I think the central issue you’re highlighting is that Hail’s intervals are designed as general purpose intervals, but most of our users care about genomic intervals. Perhaps we should have a special datatype that works the way you expect. For the time being, you can implement “greatest genomic locus in the interval” yourself as follows.

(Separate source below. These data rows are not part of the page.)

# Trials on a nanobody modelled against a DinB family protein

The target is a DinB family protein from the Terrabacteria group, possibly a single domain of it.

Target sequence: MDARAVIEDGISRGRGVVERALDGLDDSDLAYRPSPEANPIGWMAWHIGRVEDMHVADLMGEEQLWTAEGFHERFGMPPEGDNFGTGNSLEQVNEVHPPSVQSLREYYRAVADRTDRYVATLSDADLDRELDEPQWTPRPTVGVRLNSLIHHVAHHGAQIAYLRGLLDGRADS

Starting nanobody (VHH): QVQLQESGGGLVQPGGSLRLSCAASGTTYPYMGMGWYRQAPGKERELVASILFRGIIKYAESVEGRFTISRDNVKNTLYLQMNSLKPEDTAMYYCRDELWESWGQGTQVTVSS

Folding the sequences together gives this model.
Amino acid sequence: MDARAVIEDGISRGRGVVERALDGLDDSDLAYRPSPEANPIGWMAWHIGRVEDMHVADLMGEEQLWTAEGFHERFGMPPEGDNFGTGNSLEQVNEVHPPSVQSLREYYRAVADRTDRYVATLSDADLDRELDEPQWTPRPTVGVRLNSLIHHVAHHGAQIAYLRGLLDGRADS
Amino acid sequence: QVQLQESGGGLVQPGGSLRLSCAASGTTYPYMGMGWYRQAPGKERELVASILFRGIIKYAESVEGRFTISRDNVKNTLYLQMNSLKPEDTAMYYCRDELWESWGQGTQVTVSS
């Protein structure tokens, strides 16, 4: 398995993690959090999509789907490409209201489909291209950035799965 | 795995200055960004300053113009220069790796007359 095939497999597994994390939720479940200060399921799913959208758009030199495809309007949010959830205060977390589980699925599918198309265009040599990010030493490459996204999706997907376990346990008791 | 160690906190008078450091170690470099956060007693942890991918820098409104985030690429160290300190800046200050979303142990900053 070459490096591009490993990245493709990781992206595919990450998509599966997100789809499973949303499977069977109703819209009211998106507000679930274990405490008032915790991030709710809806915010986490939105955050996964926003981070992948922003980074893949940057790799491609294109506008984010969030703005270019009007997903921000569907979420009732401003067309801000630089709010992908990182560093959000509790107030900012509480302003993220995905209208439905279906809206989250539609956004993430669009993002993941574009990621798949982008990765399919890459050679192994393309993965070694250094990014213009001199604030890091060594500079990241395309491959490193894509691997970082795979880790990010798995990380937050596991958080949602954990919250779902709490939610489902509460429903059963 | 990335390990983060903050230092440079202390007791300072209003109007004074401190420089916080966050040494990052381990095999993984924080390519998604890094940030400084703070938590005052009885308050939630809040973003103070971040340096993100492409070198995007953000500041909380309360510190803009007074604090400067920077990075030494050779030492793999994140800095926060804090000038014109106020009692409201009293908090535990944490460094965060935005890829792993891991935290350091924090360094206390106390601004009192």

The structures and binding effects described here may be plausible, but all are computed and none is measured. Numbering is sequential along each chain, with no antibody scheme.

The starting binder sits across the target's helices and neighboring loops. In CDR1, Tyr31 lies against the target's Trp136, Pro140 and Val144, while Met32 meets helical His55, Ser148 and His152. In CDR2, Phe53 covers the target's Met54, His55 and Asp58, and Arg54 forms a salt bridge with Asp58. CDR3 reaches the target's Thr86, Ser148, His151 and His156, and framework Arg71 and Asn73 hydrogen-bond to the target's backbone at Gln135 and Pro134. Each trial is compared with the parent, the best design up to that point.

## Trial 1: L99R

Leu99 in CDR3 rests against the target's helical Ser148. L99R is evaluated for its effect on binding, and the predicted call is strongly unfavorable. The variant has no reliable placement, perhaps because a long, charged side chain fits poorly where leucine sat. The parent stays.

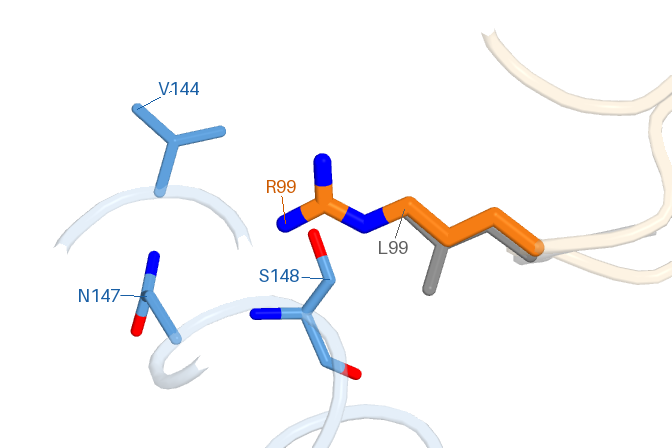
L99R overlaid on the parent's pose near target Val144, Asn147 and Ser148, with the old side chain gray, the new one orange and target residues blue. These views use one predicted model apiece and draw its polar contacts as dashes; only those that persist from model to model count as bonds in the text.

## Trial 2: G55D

def greatest_locus_in(interval):
    # ASSUMPTION: the interval spans only one chromosome
    locus_before_end = hl.locus(interval.end.contig, interval.end.position - 1)
    return (hl.case()
        # if the end is included, return it
        .when(interval.contains(interval.end),
              interval.end)
        # if the locus before the end exists (e.g. end is not chr1:1), and
        # the locus before the end is in the interval (e.g. not (chr1:10, chr1:10)), then
        # return the locus before the end
        .when((interval.end.position != 1) & interval.contains(locus_before_end),
              locus_before_end)
        # otherwise the interval is empty, so return missing
        .or_missing())

The index is using mt.reg.end. This looks like a bug to me, can you provide a small file and small, complete script that reproduces it?

[1] Consider, for example, the real-number interval [0, 1). There is no greatest value, 0.99 is greater than 0.9, 0.999 is greater than 0.99, etc. The “greatest floating-point value in an interval” exists, but that’s misleading because we often use floating-point numbers as an approximation of the real numbers.